PROBLEM TO SOLVE> From the listing below, copy only the lines from the line that contains "L42->F and A46->V" to the line that contains "## Variant 5: K43->V", counting those two lines as part of the copy.

DATA>
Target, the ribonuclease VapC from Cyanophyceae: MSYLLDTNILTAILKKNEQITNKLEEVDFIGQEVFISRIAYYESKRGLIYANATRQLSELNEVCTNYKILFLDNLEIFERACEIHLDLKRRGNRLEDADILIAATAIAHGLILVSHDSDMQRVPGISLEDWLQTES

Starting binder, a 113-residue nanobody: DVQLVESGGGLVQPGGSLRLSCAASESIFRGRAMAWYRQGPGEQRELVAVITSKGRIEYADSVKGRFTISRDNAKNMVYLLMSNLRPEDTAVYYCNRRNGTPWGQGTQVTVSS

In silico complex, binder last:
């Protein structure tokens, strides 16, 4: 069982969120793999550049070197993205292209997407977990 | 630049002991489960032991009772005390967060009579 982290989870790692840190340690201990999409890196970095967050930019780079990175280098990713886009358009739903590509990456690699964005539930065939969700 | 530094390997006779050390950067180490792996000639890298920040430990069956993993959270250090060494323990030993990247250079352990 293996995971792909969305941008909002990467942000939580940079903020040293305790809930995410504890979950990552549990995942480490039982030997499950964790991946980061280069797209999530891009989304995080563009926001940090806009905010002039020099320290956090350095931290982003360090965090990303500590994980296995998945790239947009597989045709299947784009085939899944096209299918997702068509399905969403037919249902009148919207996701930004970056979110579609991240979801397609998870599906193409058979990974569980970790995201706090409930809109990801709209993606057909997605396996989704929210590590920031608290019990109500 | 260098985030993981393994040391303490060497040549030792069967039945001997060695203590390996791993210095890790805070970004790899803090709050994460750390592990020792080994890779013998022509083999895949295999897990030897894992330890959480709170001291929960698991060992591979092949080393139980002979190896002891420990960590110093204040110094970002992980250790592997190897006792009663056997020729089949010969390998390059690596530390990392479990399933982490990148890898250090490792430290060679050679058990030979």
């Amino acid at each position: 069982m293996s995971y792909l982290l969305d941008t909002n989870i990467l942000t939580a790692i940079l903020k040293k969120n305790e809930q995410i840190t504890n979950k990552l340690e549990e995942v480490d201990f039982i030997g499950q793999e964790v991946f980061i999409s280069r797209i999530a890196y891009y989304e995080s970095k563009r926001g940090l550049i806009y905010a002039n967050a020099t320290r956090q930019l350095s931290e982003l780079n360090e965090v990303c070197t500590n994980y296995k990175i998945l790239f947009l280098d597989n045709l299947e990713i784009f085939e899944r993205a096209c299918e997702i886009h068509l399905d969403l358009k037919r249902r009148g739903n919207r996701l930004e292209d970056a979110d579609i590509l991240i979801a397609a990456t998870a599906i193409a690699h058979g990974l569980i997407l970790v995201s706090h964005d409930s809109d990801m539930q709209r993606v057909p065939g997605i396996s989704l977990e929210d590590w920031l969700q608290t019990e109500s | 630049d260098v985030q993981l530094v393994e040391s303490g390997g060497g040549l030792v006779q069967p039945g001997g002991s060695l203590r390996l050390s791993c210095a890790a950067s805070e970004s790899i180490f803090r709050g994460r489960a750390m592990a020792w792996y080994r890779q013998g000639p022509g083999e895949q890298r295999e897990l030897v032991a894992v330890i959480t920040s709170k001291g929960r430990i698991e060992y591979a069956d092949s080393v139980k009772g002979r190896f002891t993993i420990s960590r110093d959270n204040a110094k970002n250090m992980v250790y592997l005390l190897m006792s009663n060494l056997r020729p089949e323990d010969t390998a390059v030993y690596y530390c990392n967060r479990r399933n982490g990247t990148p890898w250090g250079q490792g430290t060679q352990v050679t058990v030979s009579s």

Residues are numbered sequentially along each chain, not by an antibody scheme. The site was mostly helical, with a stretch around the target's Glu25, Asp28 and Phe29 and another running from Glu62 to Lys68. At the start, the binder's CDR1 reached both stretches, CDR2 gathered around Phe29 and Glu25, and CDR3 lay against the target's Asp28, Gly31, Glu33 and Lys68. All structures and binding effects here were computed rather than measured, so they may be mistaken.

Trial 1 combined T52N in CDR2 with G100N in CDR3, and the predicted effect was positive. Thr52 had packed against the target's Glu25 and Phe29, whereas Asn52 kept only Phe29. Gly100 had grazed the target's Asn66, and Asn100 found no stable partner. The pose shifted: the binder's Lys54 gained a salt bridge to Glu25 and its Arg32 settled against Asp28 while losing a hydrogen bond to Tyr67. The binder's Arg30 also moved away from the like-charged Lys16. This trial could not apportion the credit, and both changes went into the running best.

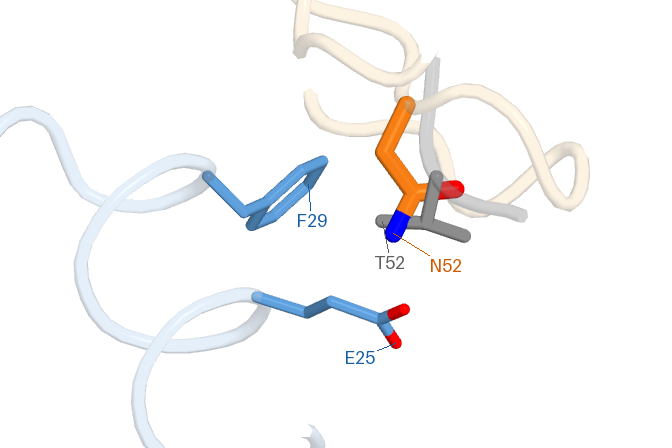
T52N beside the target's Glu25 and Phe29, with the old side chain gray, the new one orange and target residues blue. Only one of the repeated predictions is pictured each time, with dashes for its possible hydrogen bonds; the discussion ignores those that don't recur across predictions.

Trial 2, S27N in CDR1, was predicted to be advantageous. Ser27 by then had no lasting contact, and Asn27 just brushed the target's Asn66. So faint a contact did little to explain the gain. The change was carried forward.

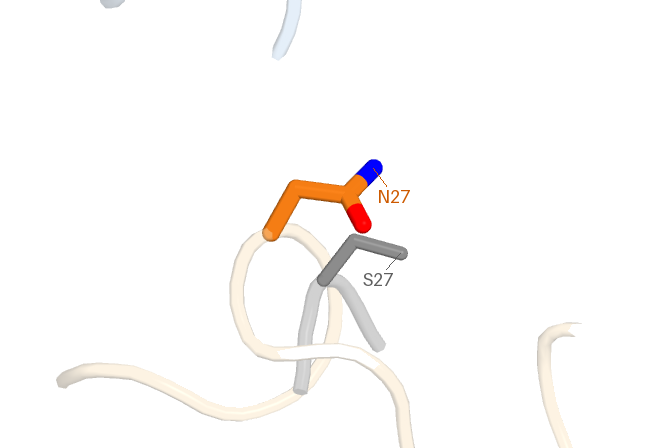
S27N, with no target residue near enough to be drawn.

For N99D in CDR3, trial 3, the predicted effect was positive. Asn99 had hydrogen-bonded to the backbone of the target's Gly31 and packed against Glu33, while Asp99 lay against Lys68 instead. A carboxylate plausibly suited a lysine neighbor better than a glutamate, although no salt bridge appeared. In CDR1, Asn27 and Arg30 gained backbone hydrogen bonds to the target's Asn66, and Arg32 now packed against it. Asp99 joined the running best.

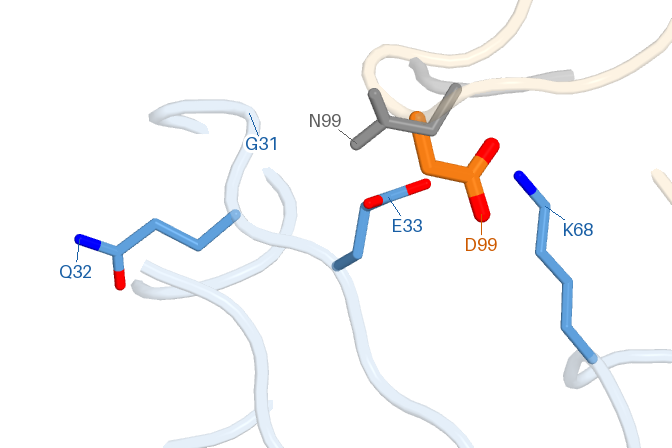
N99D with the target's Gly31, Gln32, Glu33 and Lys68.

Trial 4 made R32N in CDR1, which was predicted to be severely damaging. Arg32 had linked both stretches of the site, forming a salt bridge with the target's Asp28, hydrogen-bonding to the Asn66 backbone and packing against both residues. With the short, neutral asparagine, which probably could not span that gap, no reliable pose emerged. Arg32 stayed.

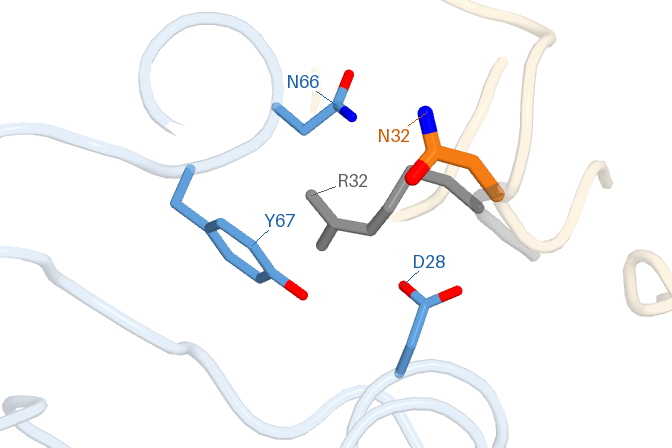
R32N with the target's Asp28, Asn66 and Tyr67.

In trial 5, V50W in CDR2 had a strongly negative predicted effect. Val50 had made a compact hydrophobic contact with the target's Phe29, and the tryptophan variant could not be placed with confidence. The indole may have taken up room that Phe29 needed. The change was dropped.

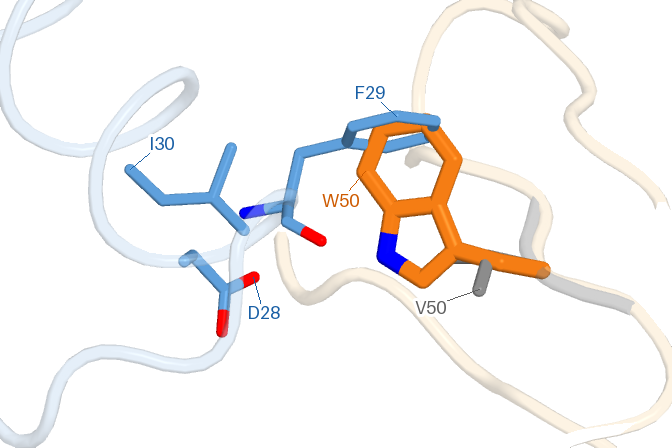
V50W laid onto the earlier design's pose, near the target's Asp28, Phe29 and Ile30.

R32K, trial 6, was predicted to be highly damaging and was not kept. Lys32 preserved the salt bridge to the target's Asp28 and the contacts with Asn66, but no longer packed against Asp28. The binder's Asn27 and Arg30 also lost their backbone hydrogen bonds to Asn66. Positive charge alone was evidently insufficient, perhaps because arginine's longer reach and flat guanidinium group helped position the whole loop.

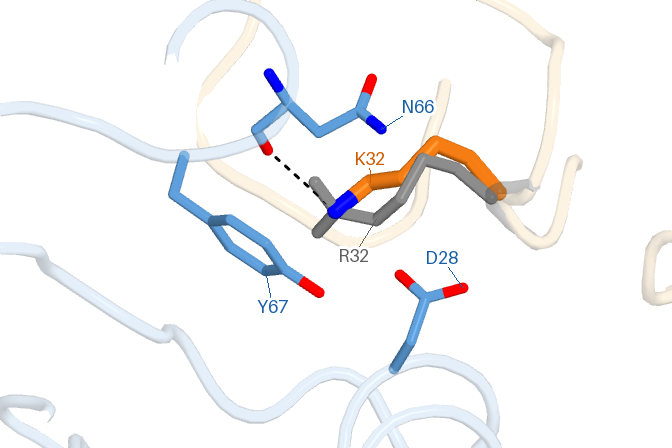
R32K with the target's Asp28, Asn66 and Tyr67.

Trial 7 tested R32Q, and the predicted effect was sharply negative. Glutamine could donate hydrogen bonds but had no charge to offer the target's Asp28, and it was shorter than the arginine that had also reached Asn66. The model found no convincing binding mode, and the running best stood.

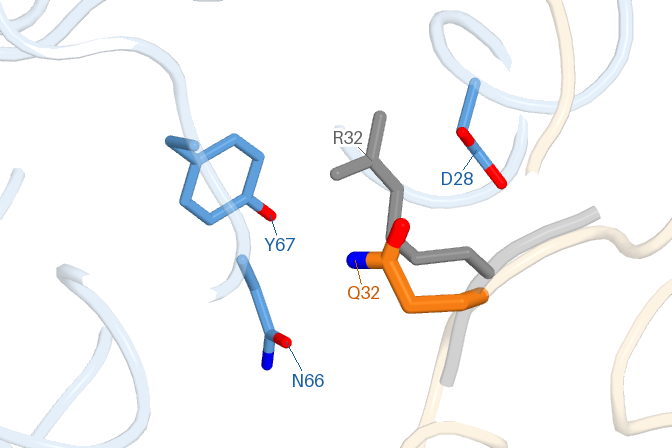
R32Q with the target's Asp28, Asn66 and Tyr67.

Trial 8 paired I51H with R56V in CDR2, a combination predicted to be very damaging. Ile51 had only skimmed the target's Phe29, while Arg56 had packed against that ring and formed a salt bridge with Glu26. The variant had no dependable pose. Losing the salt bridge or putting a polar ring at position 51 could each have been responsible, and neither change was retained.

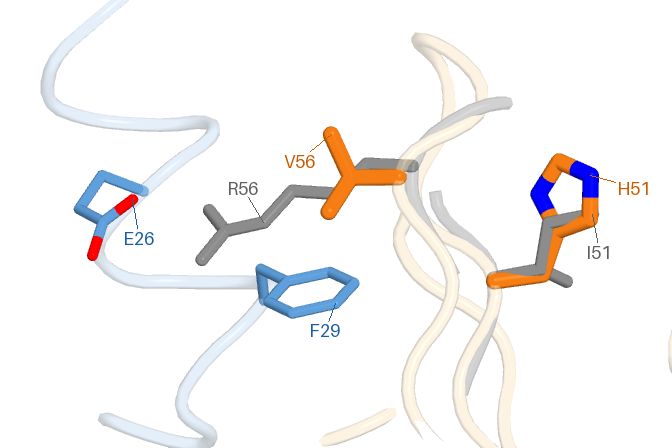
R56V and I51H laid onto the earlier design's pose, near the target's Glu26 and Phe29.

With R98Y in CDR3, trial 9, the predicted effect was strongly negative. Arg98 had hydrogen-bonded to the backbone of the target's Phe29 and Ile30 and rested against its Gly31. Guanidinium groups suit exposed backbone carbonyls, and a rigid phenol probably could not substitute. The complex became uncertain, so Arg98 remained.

* * *

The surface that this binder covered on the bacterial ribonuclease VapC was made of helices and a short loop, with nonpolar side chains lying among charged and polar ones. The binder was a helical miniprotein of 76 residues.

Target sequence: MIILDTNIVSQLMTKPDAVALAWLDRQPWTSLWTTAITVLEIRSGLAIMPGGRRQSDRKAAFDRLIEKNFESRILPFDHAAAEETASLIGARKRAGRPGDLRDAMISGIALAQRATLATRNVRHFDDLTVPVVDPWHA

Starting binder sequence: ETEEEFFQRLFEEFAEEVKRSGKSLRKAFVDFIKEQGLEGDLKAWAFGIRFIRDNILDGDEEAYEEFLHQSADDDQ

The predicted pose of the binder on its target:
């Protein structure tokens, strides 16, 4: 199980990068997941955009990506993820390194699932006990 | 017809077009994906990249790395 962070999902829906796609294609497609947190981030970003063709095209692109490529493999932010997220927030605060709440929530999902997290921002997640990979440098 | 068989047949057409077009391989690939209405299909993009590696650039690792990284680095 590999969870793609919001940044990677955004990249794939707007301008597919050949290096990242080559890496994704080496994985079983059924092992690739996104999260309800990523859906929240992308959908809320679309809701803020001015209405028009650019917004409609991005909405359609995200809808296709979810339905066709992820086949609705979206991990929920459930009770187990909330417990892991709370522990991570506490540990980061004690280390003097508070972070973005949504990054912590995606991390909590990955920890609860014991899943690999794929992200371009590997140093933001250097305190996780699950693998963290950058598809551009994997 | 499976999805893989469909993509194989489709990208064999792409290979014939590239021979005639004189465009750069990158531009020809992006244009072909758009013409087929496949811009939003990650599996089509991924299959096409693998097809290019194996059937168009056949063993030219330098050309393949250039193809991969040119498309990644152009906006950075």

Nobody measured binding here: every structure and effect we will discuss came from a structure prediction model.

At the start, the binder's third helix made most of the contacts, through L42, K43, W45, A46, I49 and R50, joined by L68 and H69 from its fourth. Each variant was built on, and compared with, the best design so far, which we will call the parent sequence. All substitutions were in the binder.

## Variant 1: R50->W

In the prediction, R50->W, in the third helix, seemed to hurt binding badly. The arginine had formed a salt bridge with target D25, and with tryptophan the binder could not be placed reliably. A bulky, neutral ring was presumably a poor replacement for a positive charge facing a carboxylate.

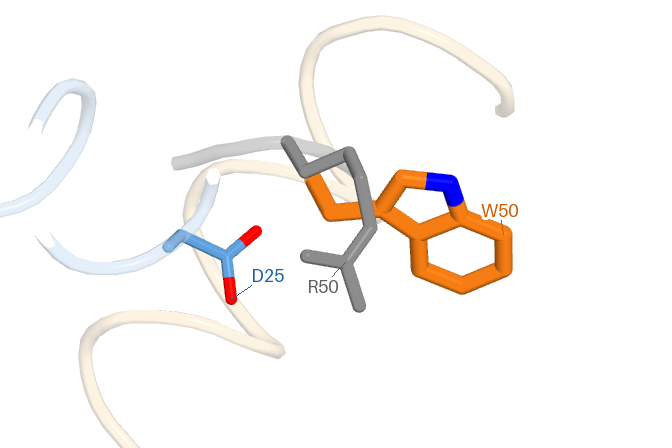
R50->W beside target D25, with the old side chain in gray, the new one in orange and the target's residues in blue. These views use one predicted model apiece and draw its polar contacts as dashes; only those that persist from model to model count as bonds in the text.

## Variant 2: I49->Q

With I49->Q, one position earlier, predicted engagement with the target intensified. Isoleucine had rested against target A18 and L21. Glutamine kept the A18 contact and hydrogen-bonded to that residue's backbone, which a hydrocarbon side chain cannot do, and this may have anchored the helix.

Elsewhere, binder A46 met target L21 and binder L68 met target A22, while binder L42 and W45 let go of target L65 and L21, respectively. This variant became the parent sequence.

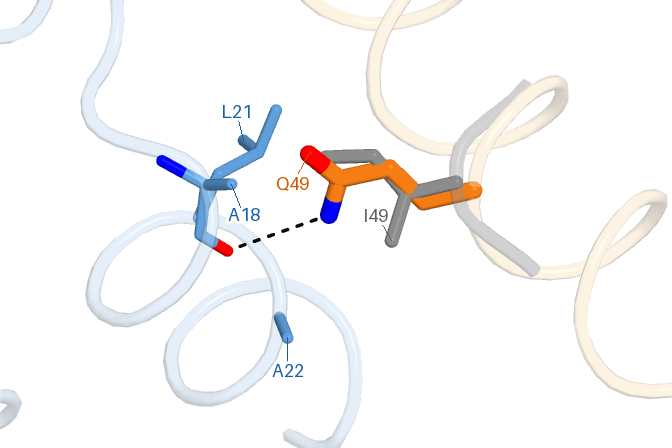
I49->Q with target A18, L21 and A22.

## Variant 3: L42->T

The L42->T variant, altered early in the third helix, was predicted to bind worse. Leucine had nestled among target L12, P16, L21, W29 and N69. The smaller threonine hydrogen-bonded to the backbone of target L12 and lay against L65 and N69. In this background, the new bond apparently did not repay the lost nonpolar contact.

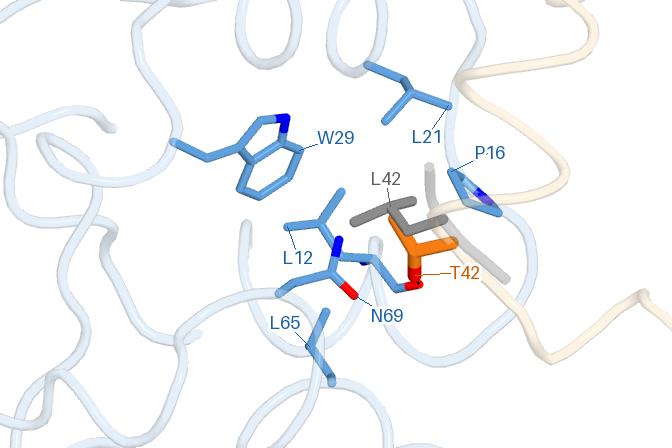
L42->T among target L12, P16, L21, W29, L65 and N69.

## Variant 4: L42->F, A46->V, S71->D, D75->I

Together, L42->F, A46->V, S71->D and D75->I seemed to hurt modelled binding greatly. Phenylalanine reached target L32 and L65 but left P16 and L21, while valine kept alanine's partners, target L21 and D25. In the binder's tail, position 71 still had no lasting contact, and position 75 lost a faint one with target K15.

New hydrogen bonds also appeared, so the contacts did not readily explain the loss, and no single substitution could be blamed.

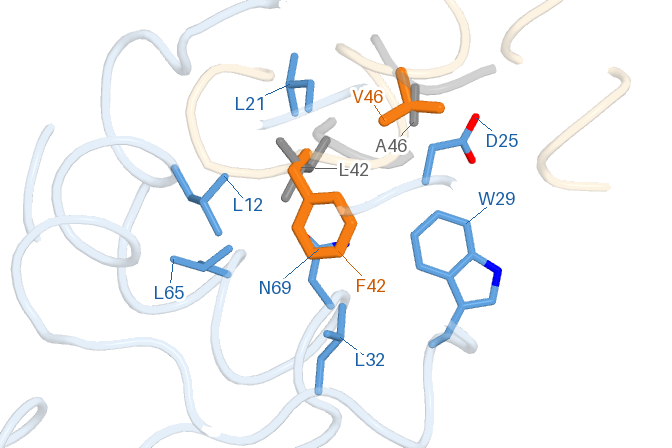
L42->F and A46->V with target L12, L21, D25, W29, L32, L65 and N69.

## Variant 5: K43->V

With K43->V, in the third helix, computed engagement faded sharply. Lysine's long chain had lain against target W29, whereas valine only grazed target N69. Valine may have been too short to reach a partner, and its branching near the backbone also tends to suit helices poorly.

* * *

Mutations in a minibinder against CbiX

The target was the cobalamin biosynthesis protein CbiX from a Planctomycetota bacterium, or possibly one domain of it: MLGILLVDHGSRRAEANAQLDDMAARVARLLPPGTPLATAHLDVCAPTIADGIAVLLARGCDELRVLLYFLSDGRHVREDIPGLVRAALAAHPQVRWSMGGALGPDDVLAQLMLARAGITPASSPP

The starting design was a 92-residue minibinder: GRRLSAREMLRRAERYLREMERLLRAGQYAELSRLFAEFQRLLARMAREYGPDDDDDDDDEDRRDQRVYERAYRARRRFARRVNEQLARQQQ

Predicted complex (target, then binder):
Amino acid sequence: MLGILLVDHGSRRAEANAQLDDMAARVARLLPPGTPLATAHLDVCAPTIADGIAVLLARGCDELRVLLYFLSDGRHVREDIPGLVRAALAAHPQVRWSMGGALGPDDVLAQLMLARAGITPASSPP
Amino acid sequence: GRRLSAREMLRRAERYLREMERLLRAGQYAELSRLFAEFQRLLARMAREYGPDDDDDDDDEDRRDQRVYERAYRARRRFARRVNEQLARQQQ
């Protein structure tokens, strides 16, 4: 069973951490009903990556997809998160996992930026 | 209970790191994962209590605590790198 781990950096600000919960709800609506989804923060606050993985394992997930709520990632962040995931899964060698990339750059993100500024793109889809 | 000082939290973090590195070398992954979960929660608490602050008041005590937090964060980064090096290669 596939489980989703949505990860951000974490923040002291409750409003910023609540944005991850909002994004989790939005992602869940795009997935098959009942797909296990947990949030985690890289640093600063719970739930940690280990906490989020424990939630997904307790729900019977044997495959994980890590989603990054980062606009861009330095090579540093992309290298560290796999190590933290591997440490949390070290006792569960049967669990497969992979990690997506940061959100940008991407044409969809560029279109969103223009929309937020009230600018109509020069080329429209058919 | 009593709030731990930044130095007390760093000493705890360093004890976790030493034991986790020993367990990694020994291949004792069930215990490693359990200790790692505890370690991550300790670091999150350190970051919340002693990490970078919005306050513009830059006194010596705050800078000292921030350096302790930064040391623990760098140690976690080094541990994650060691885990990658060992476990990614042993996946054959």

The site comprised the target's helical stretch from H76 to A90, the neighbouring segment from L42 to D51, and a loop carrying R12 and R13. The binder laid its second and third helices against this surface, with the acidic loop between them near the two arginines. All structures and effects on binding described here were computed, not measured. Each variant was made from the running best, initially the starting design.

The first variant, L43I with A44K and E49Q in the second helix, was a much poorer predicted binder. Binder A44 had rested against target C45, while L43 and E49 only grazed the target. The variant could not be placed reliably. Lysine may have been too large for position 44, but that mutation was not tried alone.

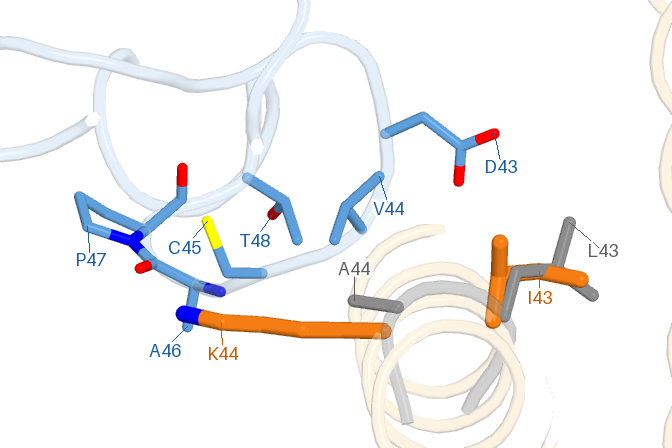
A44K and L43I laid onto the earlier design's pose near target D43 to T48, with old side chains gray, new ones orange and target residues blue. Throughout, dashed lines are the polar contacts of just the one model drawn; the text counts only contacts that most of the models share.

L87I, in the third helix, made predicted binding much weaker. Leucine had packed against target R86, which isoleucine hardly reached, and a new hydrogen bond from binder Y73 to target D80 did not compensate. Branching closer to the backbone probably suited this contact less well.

RESULT OF THIS EXERCISE>
L42->F and A46->V with target L12, L21, D25, W29, L32, L65 and N69.

## Variant 5: K43->V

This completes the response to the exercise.